沈抱尘一愣,方才不过轻轻一对,被这天真孩童看似无邪的目光扫过他的双眸,他竟然突然感觉到了……恐惧,一种让他无法言表、淡淡的、几乎感觉不出的恐惧。从那年他破教出门,与师父翻脸断义后,就再也没有感受过的,恐惧。

那感觉如此的淡,以至于很快,沈抱尘便把它当作一场错觉,继续用正常的逻辑问道:“听朱总管道,你从五岁开蒙,那如今可读到《论语》?”

小王爷摇摇头,仍是不语。

“《大学》?”

仍是摇头。

沈抱尘心下窃喜,果然富贵人家的孩童进展不会太快,自己正好混过去,脸上却做出一副惊异的表情:“莫非还在读《三字经》、《千字文》?”

小王爷的头已偏向窗口,不知在出神地看些什么,闻言仍是摇头。

沈抱尘挠挠头道:“莫非小王爷天资聪颖,开始读《春秋》、《周易》了?”

小孩儿出神了好半天,目光一直追随着庭院里两个佣人的身影小时在照壁后,才转过头来,严肃的面容瞬间换上了童真的笑容:“先生,你说的我却不懂,其实我还……不怎么识字。不如你从头教我吧。”

沈抱尘一塄,旋即释然。想这孩子生在王府,锦衣玉食,一生无忧,且身为宗室,也不可能有什么大作为,前几任的先生怕也是和自己一样,敷衍了事,骗钱走人而已。
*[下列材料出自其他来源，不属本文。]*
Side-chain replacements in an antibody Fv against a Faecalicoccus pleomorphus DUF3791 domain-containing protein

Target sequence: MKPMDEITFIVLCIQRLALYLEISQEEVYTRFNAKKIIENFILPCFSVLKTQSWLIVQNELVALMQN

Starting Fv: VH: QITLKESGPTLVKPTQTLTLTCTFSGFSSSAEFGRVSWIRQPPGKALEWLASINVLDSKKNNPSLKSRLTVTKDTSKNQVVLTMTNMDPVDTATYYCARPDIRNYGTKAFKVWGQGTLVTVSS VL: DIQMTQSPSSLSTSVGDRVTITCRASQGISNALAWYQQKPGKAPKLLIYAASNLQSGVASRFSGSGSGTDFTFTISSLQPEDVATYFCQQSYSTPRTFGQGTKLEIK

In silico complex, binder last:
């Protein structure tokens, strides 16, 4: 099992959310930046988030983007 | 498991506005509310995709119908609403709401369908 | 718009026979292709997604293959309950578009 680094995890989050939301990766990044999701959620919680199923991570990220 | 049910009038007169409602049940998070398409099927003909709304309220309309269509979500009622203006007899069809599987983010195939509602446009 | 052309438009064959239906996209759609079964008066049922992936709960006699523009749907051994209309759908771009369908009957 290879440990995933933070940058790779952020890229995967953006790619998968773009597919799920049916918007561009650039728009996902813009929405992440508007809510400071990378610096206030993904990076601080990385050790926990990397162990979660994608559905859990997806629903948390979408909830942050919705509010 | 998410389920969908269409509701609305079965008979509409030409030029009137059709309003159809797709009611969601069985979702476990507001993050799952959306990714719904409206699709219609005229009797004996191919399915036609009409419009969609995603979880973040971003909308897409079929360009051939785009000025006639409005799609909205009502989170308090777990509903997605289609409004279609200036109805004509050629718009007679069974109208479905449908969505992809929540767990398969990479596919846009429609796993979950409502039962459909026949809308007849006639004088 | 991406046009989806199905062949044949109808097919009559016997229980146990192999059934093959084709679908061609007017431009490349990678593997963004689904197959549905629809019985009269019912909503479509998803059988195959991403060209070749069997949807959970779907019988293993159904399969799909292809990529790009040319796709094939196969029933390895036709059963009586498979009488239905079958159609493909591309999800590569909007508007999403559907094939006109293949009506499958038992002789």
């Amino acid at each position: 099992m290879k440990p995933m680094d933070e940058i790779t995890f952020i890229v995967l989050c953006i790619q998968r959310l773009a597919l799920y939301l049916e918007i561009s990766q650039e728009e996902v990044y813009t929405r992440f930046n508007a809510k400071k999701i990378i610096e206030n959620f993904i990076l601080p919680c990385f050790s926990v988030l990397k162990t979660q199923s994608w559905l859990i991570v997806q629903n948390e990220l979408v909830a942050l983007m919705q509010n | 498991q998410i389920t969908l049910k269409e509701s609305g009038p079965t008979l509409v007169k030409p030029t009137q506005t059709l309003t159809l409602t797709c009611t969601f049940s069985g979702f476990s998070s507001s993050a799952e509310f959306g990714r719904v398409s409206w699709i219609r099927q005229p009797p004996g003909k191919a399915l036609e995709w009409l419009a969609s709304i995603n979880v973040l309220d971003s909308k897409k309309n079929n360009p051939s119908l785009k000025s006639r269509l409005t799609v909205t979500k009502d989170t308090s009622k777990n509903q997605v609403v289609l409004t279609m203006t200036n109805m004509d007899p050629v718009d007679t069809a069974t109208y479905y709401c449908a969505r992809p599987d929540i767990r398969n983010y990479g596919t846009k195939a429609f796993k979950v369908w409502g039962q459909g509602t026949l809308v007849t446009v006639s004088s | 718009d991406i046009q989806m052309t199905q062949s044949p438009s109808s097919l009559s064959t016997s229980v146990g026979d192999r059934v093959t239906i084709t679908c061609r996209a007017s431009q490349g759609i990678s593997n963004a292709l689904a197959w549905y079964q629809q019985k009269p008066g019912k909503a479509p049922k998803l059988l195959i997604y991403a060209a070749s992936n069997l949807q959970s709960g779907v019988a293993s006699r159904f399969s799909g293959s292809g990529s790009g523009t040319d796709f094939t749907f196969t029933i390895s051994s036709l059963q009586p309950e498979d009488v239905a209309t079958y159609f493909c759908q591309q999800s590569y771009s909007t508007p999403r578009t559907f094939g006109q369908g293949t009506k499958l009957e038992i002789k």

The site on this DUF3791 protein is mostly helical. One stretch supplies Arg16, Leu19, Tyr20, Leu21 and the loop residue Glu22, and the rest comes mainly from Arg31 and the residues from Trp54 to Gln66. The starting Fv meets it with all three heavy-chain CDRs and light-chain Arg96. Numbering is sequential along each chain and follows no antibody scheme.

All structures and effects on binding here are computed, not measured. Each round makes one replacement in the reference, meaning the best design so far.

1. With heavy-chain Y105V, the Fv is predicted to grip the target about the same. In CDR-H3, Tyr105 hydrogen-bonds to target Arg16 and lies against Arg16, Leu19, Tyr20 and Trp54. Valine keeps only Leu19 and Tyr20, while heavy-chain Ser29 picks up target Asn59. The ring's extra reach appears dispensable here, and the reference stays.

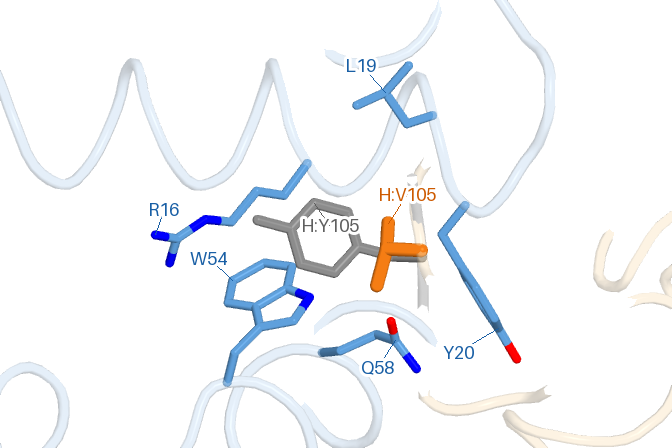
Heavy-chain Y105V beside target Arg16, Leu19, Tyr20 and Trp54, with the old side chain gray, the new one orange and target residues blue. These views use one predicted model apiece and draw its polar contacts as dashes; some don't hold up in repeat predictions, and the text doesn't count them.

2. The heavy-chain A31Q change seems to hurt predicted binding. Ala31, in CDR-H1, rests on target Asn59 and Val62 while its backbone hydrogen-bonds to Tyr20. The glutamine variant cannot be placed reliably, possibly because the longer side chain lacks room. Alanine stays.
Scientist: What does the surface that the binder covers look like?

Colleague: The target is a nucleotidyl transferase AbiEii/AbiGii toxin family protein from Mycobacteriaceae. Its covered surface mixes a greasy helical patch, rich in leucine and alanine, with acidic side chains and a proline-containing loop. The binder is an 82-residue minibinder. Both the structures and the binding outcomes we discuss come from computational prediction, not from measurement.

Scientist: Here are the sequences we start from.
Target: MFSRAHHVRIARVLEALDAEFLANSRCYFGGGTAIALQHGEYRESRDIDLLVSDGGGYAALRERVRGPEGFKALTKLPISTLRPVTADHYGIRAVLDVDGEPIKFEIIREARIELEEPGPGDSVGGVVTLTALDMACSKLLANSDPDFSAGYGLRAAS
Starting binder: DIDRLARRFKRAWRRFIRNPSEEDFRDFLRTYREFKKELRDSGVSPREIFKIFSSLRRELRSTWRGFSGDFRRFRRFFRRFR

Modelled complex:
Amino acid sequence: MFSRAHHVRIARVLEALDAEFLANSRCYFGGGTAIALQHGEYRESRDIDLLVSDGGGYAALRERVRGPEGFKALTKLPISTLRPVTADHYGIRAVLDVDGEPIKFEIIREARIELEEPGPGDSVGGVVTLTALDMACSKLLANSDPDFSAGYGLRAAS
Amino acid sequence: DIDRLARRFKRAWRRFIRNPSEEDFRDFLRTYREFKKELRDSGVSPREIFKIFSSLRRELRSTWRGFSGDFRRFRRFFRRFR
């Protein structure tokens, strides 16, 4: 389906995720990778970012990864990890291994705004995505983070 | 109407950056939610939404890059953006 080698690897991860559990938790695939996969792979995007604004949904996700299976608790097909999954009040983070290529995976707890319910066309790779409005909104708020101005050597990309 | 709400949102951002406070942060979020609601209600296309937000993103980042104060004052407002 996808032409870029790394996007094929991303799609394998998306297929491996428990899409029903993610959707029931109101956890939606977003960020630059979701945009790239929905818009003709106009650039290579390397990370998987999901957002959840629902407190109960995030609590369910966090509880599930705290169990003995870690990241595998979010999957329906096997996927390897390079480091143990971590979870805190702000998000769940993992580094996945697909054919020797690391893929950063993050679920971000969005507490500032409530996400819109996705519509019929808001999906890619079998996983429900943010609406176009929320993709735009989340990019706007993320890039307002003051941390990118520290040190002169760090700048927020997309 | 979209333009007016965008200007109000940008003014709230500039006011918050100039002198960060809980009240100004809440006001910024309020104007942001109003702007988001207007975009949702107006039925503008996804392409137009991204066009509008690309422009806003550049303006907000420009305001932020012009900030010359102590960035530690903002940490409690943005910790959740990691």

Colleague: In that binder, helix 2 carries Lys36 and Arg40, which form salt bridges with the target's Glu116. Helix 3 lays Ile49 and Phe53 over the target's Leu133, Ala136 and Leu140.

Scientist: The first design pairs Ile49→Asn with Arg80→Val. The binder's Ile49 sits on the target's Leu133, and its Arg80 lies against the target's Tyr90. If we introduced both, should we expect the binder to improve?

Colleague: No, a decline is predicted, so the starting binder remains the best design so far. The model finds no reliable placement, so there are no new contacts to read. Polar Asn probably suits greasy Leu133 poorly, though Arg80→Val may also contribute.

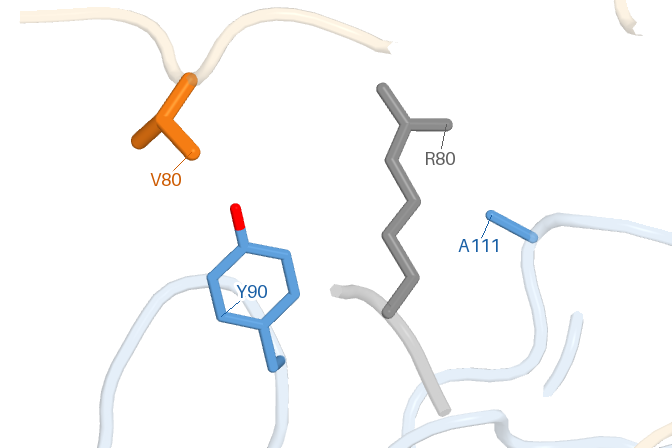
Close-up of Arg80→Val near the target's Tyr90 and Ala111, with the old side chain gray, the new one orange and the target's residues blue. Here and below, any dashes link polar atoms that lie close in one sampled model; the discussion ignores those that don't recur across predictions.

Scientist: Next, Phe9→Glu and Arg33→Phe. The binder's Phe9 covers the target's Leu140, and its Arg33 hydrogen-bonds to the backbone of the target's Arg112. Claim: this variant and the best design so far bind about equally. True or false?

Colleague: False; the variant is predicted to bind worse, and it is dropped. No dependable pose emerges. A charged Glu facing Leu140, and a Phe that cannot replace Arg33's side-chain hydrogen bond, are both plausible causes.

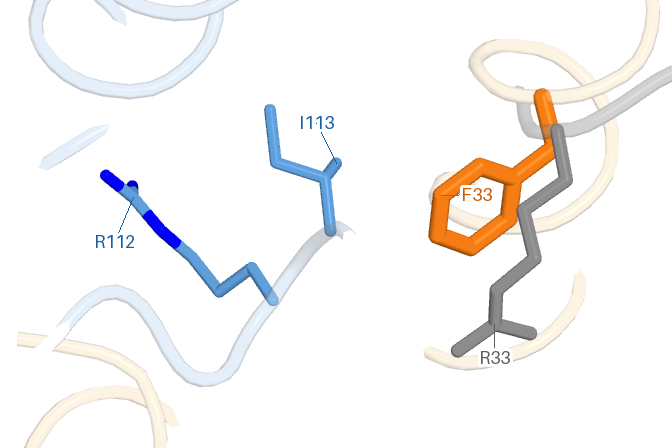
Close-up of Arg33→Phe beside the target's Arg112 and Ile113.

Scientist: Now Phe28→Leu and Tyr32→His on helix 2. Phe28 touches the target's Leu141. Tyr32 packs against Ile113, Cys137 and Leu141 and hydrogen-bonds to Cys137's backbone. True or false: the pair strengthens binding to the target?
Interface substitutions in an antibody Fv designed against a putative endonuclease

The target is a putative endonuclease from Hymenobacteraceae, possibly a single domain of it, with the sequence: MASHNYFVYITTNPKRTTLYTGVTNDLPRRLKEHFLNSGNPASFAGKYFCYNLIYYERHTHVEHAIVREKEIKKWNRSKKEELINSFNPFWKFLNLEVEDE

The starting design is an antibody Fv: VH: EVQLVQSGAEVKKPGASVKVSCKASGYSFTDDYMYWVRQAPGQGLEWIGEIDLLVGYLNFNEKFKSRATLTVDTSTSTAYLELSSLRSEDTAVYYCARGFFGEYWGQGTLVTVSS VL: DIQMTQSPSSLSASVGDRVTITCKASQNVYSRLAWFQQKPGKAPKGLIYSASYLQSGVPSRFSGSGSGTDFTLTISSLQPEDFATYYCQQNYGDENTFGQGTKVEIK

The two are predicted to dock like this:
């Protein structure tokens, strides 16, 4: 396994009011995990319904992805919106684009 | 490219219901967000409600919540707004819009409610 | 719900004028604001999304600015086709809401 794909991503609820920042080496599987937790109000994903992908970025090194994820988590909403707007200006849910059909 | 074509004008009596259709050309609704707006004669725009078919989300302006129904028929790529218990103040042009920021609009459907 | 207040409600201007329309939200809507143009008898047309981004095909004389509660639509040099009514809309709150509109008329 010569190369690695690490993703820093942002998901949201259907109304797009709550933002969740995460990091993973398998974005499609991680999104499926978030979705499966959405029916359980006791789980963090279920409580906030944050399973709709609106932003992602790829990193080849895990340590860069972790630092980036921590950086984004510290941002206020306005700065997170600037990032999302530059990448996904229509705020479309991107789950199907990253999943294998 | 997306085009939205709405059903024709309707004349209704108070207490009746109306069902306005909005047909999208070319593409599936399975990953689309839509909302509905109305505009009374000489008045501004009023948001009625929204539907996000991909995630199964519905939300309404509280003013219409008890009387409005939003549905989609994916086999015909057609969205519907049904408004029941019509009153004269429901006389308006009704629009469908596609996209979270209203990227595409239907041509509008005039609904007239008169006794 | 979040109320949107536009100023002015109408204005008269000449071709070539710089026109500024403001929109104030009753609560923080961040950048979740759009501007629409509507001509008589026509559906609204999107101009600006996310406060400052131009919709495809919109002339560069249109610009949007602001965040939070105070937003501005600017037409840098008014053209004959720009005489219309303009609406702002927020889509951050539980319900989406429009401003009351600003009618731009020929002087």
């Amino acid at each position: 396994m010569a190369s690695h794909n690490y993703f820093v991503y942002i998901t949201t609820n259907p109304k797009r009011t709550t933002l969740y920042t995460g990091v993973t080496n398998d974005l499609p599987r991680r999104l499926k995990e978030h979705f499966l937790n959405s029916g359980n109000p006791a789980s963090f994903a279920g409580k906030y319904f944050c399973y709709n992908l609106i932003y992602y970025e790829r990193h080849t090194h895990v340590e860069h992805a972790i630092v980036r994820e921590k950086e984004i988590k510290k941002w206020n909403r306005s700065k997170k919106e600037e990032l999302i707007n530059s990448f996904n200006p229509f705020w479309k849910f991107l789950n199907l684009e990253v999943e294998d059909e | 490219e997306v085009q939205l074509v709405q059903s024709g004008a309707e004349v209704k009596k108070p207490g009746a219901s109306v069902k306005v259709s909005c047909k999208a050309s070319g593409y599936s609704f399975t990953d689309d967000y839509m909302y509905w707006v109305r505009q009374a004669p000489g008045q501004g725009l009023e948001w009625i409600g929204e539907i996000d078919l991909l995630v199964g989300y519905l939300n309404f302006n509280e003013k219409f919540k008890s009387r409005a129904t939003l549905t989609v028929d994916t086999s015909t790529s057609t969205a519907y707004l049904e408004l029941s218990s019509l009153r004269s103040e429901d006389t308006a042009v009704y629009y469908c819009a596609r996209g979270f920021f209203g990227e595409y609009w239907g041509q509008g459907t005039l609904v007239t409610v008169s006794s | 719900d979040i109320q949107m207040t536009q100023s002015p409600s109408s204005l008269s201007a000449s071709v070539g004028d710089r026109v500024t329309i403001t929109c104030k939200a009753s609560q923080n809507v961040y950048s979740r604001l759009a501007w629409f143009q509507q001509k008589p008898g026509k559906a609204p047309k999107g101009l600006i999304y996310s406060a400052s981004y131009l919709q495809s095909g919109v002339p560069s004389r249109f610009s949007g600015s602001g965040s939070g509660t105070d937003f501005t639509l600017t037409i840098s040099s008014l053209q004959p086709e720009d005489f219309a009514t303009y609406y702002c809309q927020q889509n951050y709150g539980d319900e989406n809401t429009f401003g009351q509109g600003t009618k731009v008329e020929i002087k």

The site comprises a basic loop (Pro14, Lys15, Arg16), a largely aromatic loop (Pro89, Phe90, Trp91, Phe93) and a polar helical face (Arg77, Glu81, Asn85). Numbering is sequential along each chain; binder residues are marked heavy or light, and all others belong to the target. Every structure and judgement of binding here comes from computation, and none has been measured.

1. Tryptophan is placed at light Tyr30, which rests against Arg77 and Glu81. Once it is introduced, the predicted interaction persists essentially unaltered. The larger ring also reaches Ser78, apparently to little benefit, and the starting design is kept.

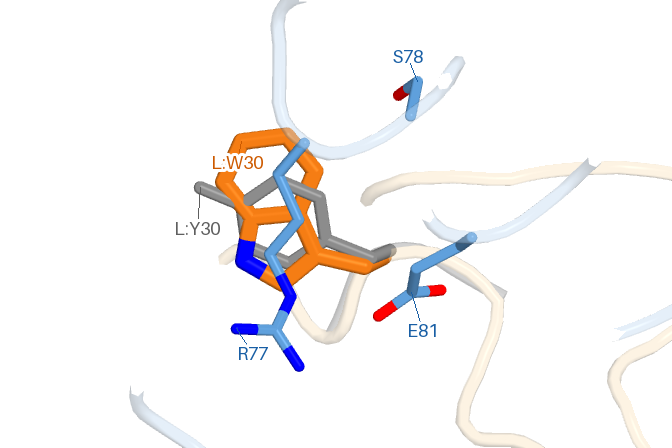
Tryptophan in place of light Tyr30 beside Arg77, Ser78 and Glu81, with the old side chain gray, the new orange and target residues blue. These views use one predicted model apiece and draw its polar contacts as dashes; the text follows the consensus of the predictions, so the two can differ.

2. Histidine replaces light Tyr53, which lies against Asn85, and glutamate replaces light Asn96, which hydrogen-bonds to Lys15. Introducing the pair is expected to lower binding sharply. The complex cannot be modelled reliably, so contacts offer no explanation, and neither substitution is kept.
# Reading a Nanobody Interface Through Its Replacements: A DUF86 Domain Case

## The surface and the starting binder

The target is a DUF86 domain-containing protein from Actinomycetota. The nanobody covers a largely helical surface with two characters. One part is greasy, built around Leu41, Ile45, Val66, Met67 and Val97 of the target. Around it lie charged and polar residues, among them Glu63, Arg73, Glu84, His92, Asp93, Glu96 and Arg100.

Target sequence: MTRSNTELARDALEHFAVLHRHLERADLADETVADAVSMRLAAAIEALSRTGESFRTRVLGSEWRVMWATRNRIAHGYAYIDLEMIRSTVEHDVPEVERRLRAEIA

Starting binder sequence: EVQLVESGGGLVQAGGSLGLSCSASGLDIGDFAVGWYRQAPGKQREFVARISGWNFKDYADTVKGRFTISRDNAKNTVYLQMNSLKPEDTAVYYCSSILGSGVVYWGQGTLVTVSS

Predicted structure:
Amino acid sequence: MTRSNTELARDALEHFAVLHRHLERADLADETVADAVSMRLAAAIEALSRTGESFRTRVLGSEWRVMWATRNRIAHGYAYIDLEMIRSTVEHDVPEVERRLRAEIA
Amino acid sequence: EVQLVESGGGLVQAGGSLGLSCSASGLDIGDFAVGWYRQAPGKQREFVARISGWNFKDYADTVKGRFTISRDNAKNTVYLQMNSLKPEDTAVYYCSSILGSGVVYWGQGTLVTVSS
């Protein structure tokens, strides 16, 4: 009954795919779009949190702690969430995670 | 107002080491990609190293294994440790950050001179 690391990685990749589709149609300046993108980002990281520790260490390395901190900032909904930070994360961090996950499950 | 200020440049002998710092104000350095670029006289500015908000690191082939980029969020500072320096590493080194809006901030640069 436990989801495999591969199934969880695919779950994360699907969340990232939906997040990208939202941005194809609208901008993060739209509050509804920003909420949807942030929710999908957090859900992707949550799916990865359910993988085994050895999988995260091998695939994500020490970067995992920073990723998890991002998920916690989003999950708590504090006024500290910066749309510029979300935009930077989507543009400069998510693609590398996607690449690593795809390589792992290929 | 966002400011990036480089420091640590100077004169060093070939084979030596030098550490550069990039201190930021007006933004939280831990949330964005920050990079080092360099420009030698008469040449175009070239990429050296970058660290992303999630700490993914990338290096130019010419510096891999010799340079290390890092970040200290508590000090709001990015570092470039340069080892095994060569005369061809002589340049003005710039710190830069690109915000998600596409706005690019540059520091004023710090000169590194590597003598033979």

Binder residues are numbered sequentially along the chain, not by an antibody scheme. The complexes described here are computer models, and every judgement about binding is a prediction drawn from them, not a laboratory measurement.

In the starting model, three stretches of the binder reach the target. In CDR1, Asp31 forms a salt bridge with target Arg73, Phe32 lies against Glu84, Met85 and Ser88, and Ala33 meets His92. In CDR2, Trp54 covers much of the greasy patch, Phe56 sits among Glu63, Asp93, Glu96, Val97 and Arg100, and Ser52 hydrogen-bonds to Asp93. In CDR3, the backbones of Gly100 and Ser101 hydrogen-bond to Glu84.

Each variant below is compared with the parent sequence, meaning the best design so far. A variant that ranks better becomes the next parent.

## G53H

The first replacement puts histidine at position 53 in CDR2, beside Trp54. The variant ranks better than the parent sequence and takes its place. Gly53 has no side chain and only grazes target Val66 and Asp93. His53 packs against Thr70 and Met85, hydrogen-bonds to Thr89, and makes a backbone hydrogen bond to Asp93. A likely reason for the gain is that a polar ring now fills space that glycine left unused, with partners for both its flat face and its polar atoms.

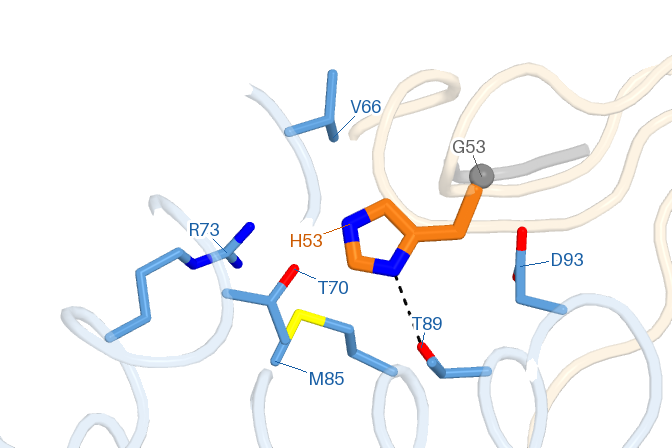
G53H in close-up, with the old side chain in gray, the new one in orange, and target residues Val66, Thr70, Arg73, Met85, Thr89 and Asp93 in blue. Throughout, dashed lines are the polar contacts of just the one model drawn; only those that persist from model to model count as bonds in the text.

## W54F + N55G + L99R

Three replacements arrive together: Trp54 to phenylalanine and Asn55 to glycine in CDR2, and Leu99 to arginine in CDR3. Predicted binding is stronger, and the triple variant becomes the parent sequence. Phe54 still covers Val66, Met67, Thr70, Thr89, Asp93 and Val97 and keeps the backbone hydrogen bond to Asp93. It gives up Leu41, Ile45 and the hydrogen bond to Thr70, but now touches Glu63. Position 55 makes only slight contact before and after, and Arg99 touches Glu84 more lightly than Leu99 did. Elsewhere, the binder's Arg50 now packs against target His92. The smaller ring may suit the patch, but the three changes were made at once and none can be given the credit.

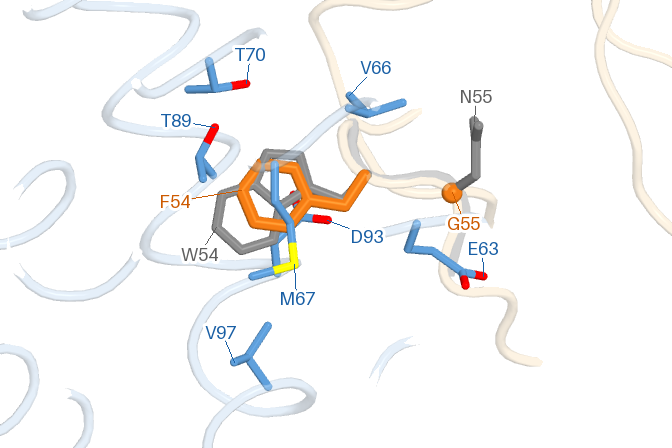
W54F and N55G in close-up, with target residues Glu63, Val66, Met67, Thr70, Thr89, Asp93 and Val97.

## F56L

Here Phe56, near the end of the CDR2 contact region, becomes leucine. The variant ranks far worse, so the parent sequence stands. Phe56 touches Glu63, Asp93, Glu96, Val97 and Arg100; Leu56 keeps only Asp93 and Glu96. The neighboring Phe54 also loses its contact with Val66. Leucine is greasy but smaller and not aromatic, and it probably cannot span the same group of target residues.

当下他又轻松不少,把那好不容易从心底搜刮出的一点学问放回去,顺口问道:“你有什么想学的?”

小孩儿歪坐在小椅上,还不及沈抱尘的大腿高,闻言又是一副苦思冥想的样子:“我想问,‘你’和‘我’究竟有什么区别呢?”

这话问得奇怪,几分童真里又带着一些说不出的诡异,沈抱尘却没有办法一笑而过,只得道:“这个问题问的好,你觉得呢?”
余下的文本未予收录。